## Action item
Which lines run from the one containing "LC I93E near" to the end of the entries below? Reproduce them exactly, both ends included.

[Records from a data collection]
- Opening Delimiter -

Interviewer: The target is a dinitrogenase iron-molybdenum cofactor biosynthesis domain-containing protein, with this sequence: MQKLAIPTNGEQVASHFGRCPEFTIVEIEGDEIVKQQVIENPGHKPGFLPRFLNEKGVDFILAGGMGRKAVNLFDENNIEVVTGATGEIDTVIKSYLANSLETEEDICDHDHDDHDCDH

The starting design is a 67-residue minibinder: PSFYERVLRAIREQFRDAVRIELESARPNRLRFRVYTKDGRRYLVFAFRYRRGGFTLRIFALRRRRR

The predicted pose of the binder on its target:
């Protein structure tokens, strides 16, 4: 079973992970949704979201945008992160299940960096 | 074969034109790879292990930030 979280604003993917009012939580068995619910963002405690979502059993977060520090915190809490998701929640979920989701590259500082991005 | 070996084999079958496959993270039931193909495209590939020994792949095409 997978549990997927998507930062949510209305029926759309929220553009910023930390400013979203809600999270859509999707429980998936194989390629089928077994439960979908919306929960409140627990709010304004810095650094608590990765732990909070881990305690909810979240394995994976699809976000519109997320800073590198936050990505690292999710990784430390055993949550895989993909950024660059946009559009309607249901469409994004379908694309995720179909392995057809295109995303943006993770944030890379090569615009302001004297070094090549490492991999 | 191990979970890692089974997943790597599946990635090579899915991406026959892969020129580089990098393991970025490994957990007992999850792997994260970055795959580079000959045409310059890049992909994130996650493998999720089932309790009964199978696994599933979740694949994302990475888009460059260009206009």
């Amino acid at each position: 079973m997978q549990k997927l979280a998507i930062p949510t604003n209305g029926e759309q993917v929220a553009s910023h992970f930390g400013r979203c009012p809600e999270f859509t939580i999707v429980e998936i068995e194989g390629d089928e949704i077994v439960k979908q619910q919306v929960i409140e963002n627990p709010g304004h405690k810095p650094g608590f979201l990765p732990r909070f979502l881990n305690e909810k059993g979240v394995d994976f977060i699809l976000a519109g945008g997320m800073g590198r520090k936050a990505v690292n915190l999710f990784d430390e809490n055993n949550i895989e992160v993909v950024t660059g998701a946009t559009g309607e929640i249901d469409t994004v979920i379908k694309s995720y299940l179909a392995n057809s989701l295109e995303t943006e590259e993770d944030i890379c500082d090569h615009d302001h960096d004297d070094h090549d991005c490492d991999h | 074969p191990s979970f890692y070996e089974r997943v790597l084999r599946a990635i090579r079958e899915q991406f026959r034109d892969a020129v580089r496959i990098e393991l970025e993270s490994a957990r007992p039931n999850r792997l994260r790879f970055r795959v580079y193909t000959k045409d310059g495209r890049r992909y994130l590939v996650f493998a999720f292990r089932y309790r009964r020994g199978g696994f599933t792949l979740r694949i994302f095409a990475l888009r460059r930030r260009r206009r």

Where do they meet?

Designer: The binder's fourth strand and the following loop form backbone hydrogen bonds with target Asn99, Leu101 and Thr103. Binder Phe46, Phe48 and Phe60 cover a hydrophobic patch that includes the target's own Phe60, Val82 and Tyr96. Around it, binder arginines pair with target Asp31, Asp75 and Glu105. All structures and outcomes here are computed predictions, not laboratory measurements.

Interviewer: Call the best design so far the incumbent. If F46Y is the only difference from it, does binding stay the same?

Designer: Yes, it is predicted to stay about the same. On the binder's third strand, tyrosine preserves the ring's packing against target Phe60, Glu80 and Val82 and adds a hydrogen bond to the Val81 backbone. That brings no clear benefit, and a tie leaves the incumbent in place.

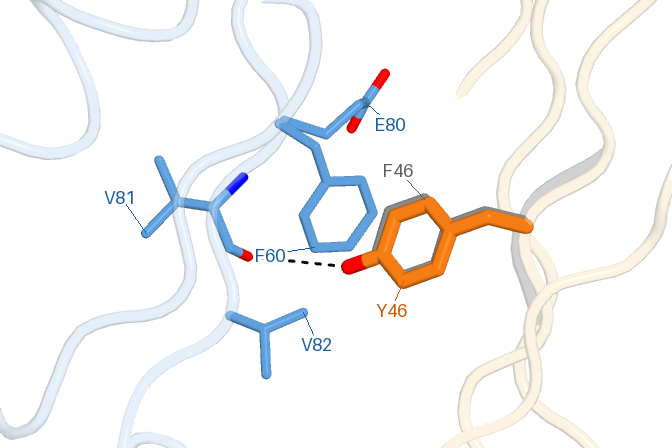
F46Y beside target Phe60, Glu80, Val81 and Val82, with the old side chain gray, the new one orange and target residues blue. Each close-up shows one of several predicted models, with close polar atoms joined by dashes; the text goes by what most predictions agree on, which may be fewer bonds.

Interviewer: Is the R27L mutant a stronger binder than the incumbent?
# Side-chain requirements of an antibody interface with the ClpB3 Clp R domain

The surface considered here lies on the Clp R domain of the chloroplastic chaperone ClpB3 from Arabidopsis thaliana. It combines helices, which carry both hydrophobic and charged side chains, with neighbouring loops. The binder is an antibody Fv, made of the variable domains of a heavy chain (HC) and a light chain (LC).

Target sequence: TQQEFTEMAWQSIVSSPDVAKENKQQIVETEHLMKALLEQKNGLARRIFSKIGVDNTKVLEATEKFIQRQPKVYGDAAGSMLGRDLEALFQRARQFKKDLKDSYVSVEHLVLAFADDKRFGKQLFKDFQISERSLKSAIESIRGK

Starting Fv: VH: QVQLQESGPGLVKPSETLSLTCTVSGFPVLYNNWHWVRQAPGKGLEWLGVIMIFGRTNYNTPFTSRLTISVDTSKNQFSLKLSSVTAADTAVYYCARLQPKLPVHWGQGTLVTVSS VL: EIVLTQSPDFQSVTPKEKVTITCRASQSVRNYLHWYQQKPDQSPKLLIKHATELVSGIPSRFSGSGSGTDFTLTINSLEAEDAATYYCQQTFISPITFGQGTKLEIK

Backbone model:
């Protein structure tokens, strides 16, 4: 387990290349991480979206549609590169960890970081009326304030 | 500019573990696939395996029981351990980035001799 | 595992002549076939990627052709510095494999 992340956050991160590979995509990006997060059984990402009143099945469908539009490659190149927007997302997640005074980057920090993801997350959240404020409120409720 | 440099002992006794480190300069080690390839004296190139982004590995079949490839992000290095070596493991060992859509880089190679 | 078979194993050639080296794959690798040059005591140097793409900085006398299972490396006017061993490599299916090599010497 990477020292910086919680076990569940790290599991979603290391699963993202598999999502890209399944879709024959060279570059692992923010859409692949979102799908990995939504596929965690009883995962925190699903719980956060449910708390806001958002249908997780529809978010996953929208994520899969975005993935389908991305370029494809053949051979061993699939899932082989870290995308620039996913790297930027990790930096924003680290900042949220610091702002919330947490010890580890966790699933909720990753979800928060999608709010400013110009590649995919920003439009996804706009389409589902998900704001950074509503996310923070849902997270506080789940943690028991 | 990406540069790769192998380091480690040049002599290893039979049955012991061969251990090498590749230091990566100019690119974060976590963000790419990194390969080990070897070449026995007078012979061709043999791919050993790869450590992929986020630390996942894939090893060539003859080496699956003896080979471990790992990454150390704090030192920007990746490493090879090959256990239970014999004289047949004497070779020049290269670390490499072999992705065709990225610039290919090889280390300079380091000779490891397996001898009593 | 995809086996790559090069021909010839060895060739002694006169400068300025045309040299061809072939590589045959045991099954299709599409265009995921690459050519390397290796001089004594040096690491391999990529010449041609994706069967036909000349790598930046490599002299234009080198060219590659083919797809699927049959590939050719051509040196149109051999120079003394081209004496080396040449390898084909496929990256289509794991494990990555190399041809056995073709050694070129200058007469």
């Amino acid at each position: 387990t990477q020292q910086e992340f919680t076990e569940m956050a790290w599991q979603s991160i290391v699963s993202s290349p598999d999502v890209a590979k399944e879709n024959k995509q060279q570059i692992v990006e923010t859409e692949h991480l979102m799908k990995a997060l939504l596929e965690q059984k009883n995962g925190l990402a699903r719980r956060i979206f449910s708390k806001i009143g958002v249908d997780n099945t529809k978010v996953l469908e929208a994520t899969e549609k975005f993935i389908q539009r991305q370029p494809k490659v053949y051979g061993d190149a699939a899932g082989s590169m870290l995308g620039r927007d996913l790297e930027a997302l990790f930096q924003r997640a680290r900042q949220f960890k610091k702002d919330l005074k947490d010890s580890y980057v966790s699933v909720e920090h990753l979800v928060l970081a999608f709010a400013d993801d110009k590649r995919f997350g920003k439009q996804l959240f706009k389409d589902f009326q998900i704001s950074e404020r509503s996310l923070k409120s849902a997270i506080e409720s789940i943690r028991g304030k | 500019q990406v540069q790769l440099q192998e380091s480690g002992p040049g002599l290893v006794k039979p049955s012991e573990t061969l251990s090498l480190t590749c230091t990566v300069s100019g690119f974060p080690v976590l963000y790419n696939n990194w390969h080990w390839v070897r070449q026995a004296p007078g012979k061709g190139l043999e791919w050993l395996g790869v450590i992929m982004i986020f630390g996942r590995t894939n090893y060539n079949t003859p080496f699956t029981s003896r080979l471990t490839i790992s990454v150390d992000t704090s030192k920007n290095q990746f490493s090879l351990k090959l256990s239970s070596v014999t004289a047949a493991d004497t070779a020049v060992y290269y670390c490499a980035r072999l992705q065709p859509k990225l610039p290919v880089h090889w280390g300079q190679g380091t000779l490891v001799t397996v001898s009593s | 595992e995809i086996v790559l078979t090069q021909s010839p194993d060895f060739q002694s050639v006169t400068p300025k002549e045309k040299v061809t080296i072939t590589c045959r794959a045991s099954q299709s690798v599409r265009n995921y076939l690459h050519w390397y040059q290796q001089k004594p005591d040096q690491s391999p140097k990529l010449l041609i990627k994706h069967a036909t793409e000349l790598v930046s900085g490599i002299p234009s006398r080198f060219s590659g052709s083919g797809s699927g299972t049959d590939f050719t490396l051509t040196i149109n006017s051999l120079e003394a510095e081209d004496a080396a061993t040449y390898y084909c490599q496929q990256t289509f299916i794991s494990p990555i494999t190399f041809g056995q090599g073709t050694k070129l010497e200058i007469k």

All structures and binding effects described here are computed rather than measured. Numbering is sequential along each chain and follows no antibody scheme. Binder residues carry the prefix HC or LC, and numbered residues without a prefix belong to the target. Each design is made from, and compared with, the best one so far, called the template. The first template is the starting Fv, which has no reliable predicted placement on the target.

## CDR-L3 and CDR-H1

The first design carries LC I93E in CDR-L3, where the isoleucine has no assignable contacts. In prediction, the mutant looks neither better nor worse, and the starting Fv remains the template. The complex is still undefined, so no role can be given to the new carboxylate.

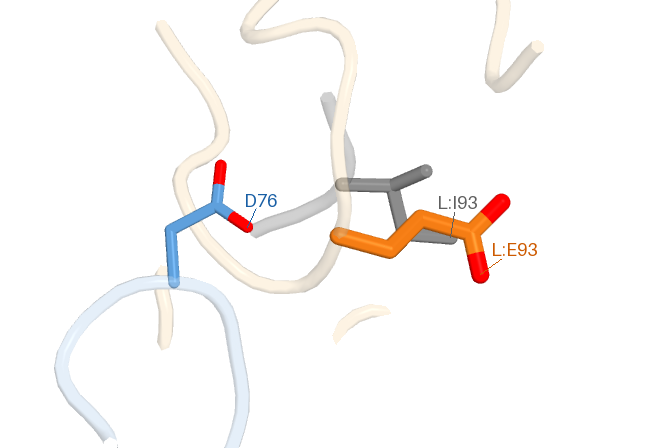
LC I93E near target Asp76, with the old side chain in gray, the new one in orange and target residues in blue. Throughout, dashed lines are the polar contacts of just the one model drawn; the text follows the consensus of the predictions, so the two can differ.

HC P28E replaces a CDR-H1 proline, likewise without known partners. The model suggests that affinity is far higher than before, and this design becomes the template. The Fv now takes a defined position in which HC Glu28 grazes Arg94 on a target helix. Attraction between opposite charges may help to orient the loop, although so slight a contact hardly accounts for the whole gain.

- Closing Delimiter -

## Result of the exercise
LC I93E near target Asp76, with the old side chain in gray, the new one in orange and target residues in blue. Throughout, dashed lines are the polar contacts of just the one model drawn; the text follows the consensus of the predictions, so the two can differ.

HC P28E replaces a CDR-H1 proline, likewise without known partners. The model suggests that affinity is far higher than before, and this design becomes the template. The Fv now takes a defined position in which HC Glu28 grazes Arg94 on a target helix. Attraction between opposite charges may help to orient the loop, although so slight a contact hardly accounts for the whole gain.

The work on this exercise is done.